Re: [linux-audio-dev] CSL-0.1.2 Release



>I'd define "to abstract" as to find a model that can describe correctly
>the underlying reality.

Thats not the way I am using it in the current context. Abstracting
computer audio for applications means (to me) removing all specific
details about audio hardware and presenting a model that appropriately
enables them to do what they need to do. The current state of Linux
audio applications and their dependence on audio parameters is a
direct result of OSS; it is *not* a reflection of the only way to
write audio software. The fact that applications care about things
like 16bit samples versus 24bit samples is just one example of this
effect. 

>ALSA API *is* an abstraction suitable for PCM streams (hardware,
>software, network oriented, etc.). Probably not the best doable (and I'm
>very interested in improvements), but likely one of best available.

Yes, I agree with this. But I don't think that PCM streams as
presented by ALSA are the right model for computer audio.

>Your model describes a partial reality, a too partial reality in my
>opinion.

Your model describes a world that has already been shown to be full of
problems and complexity. Other *existing* models that are as simple as
the one I propose have been shown to work for much more powerful audio
applications than we have on Linux at the present time.

>Not if this part is not mandatory but used only when needed.
>
>I explain better: 
>- an object has zero or more properties
>- a property has a set of accepted values
>- the object client may manipulate this set
>- each object has a policy to choose for each property a value from its
>current set
>
>As you see:
>- objects don't need to have properties
>- clients are not forced to cope with properties (also if object has
>some)
>
>I hope to have undermined your stainless belief.

You have not.

The model for audio on Linux that I would like to see evolve is one in
which there are no properties to be manipulated by ordinary
applications. There are ports on which data is delivered in a standard
format (99% of the time) using ordinary language constructs (variable
assignment and pointer walking, for example). There are callbacks to
deal with the conditions that an application may need to know about
(data ready/required, buffer size changed, sample rate changed;
possibly xrun).

There is one class of application, which I'll call an "engine" which
does need to interact with objects that have mutable properties (such
as objects representing/controlling audio hardware). An application in
the "engine" class drives all other applications via a callback
model (which supports both in-process and out-of-process callbacks).

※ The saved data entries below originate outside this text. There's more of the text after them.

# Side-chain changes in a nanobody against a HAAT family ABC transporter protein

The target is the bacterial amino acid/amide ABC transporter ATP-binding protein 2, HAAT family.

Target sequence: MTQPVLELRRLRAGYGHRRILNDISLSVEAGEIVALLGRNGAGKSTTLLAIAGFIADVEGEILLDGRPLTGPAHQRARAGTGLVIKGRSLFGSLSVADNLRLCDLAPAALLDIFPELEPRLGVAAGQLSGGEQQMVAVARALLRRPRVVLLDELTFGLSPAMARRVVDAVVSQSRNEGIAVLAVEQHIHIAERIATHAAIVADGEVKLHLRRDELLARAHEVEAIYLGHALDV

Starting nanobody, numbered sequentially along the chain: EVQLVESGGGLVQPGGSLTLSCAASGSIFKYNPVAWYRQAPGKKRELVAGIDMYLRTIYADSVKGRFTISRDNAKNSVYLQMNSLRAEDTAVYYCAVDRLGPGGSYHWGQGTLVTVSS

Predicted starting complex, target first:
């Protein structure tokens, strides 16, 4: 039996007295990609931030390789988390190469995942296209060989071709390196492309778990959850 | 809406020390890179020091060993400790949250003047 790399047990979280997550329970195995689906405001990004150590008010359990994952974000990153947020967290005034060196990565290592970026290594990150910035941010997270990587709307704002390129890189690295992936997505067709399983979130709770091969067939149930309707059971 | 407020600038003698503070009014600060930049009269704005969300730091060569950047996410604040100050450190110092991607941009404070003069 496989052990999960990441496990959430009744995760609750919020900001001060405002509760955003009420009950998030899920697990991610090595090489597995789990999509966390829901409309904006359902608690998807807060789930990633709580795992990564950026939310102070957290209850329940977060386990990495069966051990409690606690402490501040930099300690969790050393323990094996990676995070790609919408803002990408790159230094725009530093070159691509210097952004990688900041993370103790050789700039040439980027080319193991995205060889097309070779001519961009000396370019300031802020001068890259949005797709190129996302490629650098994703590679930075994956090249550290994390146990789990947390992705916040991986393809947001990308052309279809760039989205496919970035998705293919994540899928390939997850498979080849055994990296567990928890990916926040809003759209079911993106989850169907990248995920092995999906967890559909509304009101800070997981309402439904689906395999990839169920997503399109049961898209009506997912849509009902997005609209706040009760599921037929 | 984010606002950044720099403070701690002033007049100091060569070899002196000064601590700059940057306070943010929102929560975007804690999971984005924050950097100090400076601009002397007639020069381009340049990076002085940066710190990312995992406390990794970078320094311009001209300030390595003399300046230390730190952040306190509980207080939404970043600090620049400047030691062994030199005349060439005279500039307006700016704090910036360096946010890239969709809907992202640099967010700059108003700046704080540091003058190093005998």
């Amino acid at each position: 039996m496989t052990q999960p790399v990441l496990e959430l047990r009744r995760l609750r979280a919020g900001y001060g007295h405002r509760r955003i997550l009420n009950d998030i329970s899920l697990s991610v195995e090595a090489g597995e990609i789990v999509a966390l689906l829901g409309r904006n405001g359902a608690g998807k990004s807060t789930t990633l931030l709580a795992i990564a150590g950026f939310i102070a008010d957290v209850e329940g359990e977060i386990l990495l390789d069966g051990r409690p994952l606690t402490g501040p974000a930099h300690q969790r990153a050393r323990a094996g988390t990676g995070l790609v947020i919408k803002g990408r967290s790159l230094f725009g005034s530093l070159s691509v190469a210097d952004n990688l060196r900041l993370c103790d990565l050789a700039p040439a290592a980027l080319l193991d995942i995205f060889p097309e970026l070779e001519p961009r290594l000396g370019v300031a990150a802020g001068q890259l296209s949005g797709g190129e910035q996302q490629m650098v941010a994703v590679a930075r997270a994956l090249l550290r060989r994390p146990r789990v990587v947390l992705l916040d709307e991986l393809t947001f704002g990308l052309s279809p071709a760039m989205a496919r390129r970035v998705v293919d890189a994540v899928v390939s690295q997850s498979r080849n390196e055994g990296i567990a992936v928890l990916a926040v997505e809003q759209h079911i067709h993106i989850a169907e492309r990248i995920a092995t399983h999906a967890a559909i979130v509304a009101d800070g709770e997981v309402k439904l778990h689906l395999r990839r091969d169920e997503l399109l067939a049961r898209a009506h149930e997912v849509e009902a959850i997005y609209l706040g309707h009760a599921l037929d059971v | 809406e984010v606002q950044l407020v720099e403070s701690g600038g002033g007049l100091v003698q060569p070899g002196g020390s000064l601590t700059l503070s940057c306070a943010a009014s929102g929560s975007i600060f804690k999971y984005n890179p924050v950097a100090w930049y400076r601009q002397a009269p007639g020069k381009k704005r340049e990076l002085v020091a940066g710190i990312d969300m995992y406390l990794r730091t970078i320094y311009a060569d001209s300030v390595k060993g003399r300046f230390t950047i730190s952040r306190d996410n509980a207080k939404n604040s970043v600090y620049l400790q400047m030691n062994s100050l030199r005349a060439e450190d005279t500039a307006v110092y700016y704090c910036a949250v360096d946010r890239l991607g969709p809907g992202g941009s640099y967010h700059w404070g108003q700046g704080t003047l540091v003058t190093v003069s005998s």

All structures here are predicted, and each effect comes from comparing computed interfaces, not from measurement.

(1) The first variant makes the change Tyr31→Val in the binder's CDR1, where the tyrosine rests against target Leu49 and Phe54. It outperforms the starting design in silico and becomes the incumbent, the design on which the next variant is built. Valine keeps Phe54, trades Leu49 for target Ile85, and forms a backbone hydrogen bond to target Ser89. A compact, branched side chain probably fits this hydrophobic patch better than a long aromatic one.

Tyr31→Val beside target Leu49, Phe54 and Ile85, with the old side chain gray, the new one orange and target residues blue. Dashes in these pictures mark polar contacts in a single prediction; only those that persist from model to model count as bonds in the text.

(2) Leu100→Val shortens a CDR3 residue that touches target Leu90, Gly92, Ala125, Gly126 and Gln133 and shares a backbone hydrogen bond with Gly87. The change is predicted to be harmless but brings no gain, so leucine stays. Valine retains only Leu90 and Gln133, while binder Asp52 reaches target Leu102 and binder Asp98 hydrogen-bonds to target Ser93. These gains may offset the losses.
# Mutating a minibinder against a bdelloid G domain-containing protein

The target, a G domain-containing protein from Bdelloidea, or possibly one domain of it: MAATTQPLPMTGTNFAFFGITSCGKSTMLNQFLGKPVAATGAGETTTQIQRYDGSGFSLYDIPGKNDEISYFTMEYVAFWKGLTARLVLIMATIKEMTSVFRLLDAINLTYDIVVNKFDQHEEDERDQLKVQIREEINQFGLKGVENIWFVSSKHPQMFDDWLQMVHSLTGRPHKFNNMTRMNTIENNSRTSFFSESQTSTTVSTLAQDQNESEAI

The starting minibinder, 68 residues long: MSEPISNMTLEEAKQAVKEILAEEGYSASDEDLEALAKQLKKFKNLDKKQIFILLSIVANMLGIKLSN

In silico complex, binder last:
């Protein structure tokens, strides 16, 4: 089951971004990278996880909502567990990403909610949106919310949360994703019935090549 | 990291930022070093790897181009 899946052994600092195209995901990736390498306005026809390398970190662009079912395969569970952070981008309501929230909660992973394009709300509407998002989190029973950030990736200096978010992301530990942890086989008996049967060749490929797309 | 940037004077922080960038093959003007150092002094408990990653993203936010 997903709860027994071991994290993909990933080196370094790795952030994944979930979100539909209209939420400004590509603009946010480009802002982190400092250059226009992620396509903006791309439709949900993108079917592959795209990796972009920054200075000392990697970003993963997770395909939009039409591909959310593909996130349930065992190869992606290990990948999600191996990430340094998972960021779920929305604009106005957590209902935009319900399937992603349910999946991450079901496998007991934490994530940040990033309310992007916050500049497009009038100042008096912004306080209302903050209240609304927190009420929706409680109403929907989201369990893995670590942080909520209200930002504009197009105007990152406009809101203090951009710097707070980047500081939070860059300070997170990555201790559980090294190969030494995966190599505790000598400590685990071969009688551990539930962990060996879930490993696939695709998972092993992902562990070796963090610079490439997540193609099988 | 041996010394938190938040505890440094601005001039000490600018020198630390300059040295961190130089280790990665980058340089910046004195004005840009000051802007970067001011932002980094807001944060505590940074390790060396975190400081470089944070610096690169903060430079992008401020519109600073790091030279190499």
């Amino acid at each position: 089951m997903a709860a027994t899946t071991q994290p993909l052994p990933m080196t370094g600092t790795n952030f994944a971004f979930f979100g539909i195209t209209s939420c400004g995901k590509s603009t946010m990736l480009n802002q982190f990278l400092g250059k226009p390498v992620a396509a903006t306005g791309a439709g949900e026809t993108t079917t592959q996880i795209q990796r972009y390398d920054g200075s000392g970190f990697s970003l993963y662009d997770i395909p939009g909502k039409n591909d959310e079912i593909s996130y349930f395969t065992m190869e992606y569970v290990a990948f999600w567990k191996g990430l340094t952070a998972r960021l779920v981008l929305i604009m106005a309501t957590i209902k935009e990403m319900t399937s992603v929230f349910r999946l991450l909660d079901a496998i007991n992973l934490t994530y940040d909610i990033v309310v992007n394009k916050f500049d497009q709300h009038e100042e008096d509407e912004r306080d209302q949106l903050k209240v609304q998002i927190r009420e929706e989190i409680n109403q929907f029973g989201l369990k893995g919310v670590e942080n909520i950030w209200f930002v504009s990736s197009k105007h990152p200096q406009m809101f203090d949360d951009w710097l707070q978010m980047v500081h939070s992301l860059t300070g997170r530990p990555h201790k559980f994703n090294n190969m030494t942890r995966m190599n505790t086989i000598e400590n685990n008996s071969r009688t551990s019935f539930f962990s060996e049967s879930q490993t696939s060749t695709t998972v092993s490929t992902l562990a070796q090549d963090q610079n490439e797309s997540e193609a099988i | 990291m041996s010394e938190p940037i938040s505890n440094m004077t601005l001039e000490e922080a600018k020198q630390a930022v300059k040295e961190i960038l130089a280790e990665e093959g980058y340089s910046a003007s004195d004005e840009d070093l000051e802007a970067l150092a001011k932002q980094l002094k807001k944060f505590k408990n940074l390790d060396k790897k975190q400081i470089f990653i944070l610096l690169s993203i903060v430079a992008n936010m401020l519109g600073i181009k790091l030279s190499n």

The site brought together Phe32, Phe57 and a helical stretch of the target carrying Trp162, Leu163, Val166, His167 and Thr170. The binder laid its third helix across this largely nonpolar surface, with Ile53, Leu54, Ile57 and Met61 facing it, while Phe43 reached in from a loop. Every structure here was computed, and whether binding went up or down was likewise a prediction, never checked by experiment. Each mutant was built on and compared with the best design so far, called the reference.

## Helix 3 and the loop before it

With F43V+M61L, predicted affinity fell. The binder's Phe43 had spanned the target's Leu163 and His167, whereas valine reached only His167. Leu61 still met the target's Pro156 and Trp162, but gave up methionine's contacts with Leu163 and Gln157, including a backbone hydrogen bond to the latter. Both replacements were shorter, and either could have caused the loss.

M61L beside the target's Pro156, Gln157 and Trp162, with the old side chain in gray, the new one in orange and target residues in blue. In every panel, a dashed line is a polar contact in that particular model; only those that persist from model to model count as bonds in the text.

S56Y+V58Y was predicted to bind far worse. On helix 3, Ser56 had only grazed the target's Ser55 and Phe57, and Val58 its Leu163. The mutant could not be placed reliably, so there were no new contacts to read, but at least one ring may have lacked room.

Properties such as sample format, channel count, interleaving,
stop/start, xrun handling, sample rate, and so on are the concern
solely of the engine. Non-engine applications do not control them,
cannot control and do not care about them. The only exception is
discovering (not control) the sample rate, since that is integral to
the temporal nature of audio data.

Finally, I also support a world in which the ALSA "shm" PCM device
interoperates fully with an "engine", so that programmers who for some
reason choose to make their life more complex can still see their
programs run when an engine is in charge of the audio h/w (and
obviously, when an engine is not, too).

In the last couple of weeks, I have gained a religious fervour about
this. I strongly believe that the model represented by ALSA is a
superb design for a HAL (including its role as a "S(oftware)AL" too).
At the same time, I consider ALSA is too rooted in h/w based concepts
to be the right general audio API to take Linux into the future. Any
such API would still use ALSA as an underlying layer, but would not
expose it (ALSA) to anything except the engine class of applications
(and even then, only a small subset of ALSA's "model").

Nothing I have said should be construed as being "anti-ALSA" - on the
contrary I am utterly in favor of ALSA in every way and cannot wait
for its adoption into the kernel. But that is very different than
saying that I am in favor of applications being written to use ALSA as
the API for audio (or OSS or aRrts or CSL or SDL or ...).